╭─ Supplied data

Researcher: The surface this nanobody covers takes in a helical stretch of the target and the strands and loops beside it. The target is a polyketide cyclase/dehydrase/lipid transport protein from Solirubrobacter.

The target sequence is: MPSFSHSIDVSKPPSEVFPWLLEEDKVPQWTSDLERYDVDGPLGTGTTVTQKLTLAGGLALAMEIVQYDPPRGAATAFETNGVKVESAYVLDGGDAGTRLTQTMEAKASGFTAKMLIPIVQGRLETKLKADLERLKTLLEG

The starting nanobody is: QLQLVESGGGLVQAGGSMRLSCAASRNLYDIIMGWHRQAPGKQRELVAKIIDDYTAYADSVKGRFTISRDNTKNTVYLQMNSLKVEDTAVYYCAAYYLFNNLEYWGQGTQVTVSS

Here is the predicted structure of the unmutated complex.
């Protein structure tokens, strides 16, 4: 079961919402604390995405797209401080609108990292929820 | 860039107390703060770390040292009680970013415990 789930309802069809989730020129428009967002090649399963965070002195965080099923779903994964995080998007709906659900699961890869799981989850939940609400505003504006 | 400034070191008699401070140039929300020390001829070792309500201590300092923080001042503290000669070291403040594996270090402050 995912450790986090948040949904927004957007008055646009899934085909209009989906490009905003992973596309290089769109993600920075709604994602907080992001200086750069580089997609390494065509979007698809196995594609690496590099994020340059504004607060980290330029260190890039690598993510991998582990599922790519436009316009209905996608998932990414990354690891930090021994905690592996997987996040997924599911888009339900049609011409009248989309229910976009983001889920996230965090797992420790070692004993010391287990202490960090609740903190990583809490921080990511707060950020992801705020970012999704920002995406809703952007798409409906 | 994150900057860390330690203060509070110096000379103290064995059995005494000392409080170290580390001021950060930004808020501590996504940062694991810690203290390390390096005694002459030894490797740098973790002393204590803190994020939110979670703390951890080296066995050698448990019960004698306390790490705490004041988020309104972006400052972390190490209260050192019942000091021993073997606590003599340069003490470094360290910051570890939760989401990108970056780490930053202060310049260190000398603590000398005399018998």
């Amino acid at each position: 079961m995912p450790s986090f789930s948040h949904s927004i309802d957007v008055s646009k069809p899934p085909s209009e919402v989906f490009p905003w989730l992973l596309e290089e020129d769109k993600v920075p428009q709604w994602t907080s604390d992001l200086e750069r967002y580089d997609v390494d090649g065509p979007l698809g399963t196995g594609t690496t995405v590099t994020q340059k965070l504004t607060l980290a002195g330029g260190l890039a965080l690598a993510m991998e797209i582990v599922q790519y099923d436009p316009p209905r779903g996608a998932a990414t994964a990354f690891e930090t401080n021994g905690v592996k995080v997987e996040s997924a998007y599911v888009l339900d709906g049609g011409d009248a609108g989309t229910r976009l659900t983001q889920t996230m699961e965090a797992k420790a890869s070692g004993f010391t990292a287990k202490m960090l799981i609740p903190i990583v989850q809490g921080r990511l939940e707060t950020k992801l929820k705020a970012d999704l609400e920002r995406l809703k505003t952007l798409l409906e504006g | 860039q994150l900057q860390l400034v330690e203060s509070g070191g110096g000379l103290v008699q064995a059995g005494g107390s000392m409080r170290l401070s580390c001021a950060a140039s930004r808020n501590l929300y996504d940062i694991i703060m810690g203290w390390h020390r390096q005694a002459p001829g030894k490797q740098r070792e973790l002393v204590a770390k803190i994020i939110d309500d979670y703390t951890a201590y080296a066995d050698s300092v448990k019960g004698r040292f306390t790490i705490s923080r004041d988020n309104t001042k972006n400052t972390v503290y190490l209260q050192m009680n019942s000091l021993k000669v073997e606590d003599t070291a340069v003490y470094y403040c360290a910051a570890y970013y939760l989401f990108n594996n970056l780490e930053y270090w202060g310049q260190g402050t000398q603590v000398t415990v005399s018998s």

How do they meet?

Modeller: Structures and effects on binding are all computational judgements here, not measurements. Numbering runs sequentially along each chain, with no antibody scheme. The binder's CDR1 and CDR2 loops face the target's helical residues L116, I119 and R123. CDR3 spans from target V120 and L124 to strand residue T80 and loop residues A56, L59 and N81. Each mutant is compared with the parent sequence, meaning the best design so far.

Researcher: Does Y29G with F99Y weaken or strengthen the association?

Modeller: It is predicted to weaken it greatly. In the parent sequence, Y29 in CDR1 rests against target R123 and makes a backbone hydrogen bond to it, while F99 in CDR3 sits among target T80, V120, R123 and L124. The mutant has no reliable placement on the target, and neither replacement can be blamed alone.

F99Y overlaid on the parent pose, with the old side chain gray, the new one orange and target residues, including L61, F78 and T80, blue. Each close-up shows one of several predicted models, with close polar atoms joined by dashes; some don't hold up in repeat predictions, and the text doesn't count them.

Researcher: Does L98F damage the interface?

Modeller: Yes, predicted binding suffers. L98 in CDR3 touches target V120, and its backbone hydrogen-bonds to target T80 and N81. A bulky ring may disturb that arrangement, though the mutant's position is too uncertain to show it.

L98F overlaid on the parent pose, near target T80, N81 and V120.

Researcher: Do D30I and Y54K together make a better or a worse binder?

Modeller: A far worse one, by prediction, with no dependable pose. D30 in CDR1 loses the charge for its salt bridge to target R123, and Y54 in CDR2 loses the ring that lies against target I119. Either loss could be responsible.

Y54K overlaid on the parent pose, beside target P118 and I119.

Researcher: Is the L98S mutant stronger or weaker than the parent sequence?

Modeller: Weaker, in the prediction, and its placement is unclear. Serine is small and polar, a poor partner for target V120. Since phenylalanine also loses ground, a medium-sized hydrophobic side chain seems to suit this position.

╰─
╭─ Supplied data

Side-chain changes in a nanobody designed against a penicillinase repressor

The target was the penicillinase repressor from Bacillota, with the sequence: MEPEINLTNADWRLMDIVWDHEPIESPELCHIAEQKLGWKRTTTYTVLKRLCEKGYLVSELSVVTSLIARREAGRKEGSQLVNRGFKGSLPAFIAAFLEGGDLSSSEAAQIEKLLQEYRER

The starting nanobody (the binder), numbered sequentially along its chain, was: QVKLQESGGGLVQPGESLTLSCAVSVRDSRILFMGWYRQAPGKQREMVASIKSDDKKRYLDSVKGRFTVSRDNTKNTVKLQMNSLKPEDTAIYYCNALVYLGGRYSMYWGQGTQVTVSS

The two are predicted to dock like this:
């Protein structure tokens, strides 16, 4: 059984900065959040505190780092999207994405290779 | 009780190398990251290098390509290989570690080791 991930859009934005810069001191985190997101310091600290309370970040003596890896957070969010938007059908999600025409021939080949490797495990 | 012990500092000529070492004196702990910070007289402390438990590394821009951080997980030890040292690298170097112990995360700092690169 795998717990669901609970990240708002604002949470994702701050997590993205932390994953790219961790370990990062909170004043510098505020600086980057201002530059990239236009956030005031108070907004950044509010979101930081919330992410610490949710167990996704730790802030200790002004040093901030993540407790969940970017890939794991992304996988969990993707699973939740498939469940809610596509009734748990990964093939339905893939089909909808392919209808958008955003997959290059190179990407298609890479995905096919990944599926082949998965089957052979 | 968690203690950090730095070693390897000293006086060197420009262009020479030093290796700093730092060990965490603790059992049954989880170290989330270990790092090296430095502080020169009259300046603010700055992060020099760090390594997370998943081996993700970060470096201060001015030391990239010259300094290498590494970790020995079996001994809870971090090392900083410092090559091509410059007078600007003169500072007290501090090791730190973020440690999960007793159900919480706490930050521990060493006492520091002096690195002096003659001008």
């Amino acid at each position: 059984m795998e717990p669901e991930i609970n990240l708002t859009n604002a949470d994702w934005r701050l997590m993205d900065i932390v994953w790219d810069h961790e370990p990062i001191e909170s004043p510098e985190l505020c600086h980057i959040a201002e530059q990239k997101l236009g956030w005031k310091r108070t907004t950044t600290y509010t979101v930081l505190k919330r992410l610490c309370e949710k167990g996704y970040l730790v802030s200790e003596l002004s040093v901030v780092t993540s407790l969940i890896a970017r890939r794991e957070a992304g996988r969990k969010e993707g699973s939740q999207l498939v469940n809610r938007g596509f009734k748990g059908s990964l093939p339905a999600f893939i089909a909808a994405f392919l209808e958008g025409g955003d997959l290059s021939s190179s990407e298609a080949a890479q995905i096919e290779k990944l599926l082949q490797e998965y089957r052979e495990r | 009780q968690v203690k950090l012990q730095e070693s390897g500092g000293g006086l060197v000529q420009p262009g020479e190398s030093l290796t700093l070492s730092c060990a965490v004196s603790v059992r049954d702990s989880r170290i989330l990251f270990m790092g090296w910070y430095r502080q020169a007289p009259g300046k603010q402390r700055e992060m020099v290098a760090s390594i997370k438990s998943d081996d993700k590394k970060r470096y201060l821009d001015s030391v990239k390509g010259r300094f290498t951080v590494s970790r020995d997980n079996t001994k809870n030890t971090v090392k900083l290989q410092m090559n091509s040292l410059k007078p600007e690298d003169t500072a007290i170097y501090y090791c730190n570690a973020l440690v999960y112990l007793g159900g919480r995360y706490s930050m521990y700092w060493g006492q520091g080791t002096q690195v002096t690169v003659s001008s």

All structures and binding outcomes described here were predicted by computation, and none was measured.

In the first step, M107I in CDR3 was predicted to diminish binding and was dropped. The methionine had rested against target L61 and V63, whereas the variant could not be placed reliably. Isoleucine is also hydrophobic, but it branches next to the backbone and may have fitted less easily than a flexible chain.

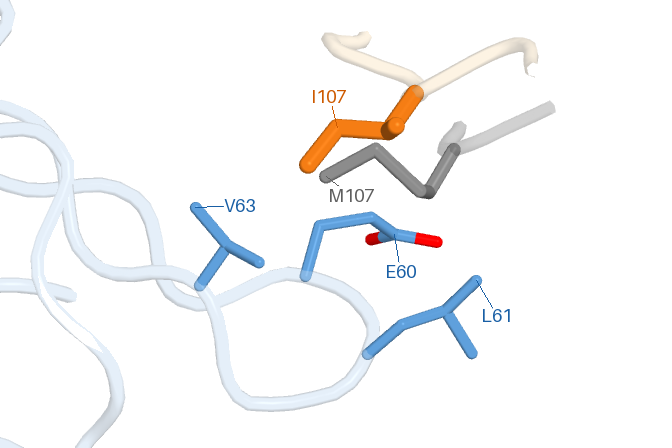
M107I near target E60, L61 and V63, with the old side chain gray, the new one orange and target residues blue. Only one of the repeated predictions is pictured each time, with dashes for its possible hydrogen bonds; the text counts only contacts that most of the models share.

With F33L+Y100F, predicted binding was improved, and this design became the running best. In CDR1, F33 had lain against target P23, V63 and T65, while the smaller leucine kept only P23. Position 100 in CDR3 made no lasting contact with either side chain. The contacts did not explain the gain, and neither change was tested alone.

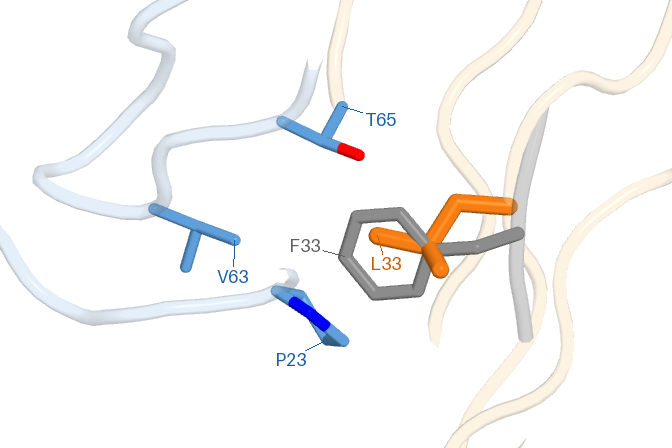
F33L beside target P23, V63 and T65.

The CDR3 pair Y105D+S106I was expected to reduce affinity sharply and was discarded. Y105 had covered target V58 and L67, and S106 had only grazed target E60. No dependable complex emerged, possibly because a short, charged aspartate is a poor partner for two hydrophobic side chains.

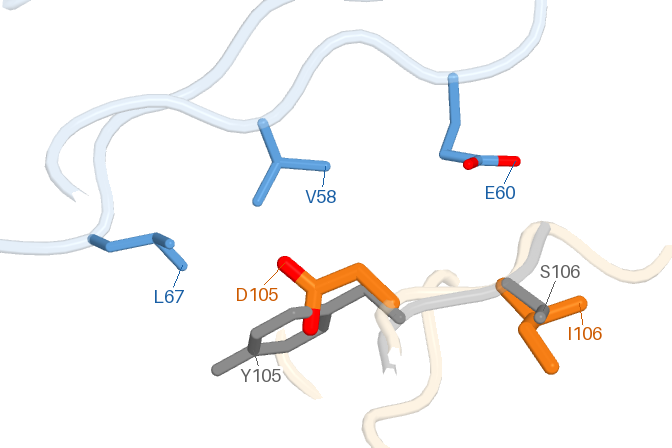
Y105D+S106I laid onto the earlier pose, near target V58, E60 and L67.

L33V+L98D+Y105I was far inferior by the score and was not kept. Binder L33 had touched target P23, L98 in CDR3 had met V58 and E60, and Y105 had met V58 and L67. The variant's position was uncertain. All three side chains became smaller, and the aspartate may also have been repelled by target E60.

╰─

Work instructions -
Write out, from the lines above, only those from the line with "Y105D+S106I laid onto" to the line with "L33V+L98D+Y105I was far", exactly as given, including the first and the last.

Exercise answer -
Y105D+S106I laid onto the earlier pose, near target V58, E60 and L67.

L33V+L98D+Y105I was far inferior by the score and was not kept. Binder L33 had touched target P23, L98 in CDR3 had met V58 and E60, and Y105 had met V58 and L67. The variant's position was uncertain. All three side chains became smaller, and the aspartate may also have been repelled by target E60.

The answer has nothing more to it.